What is being asked »
Below are records that contain pictures; transcribe the text exactly and omit the pictures.
Listed records: Begin
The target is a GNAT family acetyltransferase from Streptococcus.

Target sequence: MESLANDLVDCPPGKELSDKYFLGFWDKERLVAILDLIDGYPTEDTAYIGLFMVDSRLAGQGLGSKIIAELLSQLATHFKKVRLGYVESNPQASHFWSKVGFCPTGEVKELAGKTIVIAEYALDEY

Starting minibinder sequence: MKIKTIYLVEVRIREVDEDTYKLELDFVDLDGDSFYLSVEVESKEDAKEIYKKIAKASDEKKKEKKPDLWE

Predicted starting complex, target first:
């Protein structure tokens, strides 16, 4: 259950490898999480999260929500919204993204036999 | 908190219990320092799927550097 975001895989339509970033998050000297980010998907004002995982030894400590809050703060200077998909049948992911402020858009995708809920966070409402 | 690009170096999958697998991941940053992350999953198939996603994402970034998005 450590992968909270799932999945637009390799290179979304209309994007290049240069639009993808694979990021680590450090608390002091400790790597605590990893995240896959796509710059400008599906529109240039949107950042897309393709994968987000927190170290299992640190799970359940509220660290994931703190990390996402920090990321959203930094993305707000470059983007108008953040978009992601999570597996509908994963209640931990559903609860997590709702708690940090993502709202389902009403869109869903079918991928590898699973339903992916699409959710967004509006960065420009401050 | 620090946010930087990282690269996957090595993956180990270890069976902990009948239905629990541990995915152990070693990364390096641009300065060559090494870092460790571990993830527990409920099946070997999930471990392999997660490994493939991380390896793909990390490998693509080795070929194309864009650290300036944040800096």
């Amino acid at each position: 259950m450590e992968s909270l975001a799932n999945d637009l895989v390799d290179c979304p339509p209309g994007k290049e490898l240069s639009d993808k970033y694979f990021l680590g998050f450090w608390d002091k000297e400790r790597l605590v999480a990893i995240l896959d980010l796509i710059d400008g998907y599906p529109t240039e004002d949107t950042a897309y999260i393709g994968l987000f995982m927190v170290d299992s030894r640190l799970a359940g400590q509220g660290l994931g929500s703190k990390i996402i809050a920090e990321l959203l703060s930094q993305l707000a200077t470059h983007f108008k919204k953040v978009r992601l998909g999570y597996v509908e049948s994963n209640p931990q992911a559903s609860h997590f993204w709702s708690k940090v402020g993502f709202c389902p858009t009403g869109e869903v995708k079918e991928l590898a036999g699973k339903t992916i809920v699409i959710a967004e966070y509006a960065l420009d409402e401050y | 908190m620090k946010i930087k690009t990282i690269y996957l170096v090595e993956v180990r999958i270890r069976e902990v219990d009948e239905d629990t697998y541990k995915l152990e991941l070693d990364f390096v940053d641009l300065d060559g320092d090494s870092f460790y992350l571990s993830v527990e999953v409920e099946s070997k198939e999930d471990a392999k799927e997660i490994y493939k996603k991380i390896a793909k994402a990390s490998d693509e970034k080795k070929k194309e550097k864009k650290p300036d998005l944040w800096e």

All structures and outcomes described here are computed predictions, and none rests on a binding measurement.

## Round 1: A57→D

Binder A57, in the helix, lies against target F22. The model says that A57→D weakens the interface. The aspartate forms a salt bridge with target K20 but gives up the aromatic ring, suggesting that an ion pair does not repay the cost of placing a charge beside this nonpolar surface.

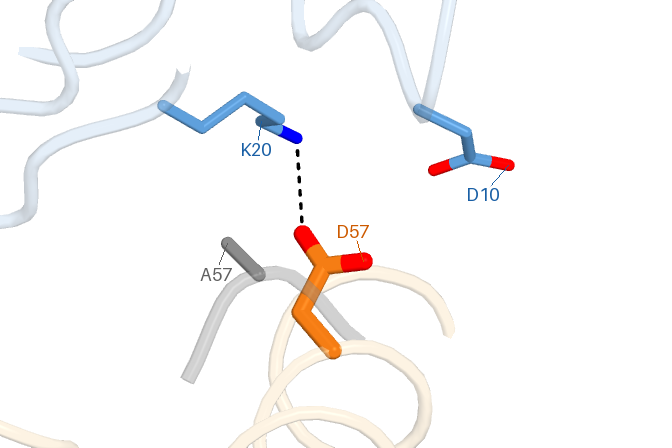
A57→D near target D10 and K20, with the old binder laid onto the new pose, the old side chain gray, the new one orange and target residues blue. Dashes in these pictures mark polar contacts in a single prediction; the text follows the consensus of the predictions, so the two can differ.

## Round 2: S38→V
Listed records: End
Answer box »
The target is a GNAT family acetyltransferase from Streptococcus.

Target sequence: MESLANDLVDCPPGKELSDKYFLGFWDKERLVAILDLIDGYPTEDTAYIGLFMVDSRLAGQGLGSKIIAELLSQLATHFKKVRLGYVESNPQASHFWSKVGFCPTGEVKELAGKTIVIAEYALDEY

Starting minibinder sequence: MKIKTIYLVEVRIREVDEDTYKLELDFVDLDGDSFYLSVEVESKEDAKEIYKKIAKASDEKKKEKKPDLWE

Predicted starting complex, target first:
């Protein structure tokens, strides 16, 4: 259950490898999480999260929500919204993204036999 | 908190219990320092799927550097 975001895989339509970033998050000297980010998907004002995982030894400590809050703060200077998909049948992911402020858009995708809920966070409402 | 690009170096999958697998991941940053992350999953198939996603994402970034998005 450590992968909270799932999945637009390799290179979304209309994007290049240069639009993808694979990021680590450090608390002091400790790597605590990893995240896959796509710059400008599906529109240039949107950042897309393709994968987000927190170290299992640190799970359940509220660290994931703190990390996402920090990321959203930094993305707000470059983007108008953040978009992601999570597996509908994963209640931990559903609860997590709702708690940090993502709202389902009403869109869903079918991928590898699973339903992916699409959710967004509006960065420009401050 | 620090946010930087990282690269996957090595993956180990270890069976902990009948239905629990541990995915152990070693990364390096641009300065060559090494870092460790571990993830527990409920099946070997999930471990392999997660490994493939991380390896793909990390490998693509080795070929194309864009650290300036944040800096």
């Amino acid at each position: 259950m450590e992968s909270l975001a799932n999945d637009l895989v390799d290179c979304p339509p209309g994007k290049e490898l240069s639009d993808k970033y694979f990021l680590g998050f450090w608390d002091k000297e400790r790597l605590v999480a990893i995240l896959d980010l796509i710059d400008g998907y599906p529109t240039e004002d949107t950042a897309y999260i393709g994968l987000f995982m927190v170290d299992s030894r640190l799970a359940g400590q509220g660290l994931g929500s703190k990390i996402i809050a920090e990321l959203l703060s930094q993305l707000a200077t470059h983007f108008k919204k953040v978009r992601l998909g999570y597996v509908e049948s994963n209640p931990q992911a559903s609860h997590f993204w709702s708690k940090v402020g993502f709202c389902p858009t009403g869109e869903v995708k079918e991928l590898a036999g699973k339903t992916i809920v699409i959710a967004e966070y509006a960065l420009d409402e401050y | 908190m620090k946010i930087k690009t990282i690269y996957l170096v090595e993956v180990r999958i270890r069976e902990v219990d009948e239905d629990t697998y541990k995915l152990e991941l070693d990364f390096v940053d641009l300065d060559g320092d090494s870092f460790y992350l571990s993830v527990e999953v409920e099946s070997k198939e999930d471990a392999k799927e997660i490994y493939k996603k991380i390896a793909k994402a990390s490998d693509e970034k080795k070929k194309e550097k864009k650290p300036d998005l944040w800096e």

All structures and outcomes described here are computed predictions, and none rests on a binding measurement.

## Round 1: A57→D

Binder A57, in the helix, lies against target F22. The model says that A57→D weakens the interface. The aspartate forms a salt bridge with target K20 but gives up the aromatic ring, suggesting that an ion pair does not repay the cost of placing a charge beside this nonpolar surface.

A57→D near target D10 and K20, with the old binder laid onto the new pose, the old side chain gray, the new one orange and target residues blue. Dashes in these pictures mark polar contacts in a single prediction; the text follows the consensus of the predictions, so the two can differ.

## Round 2: S38→V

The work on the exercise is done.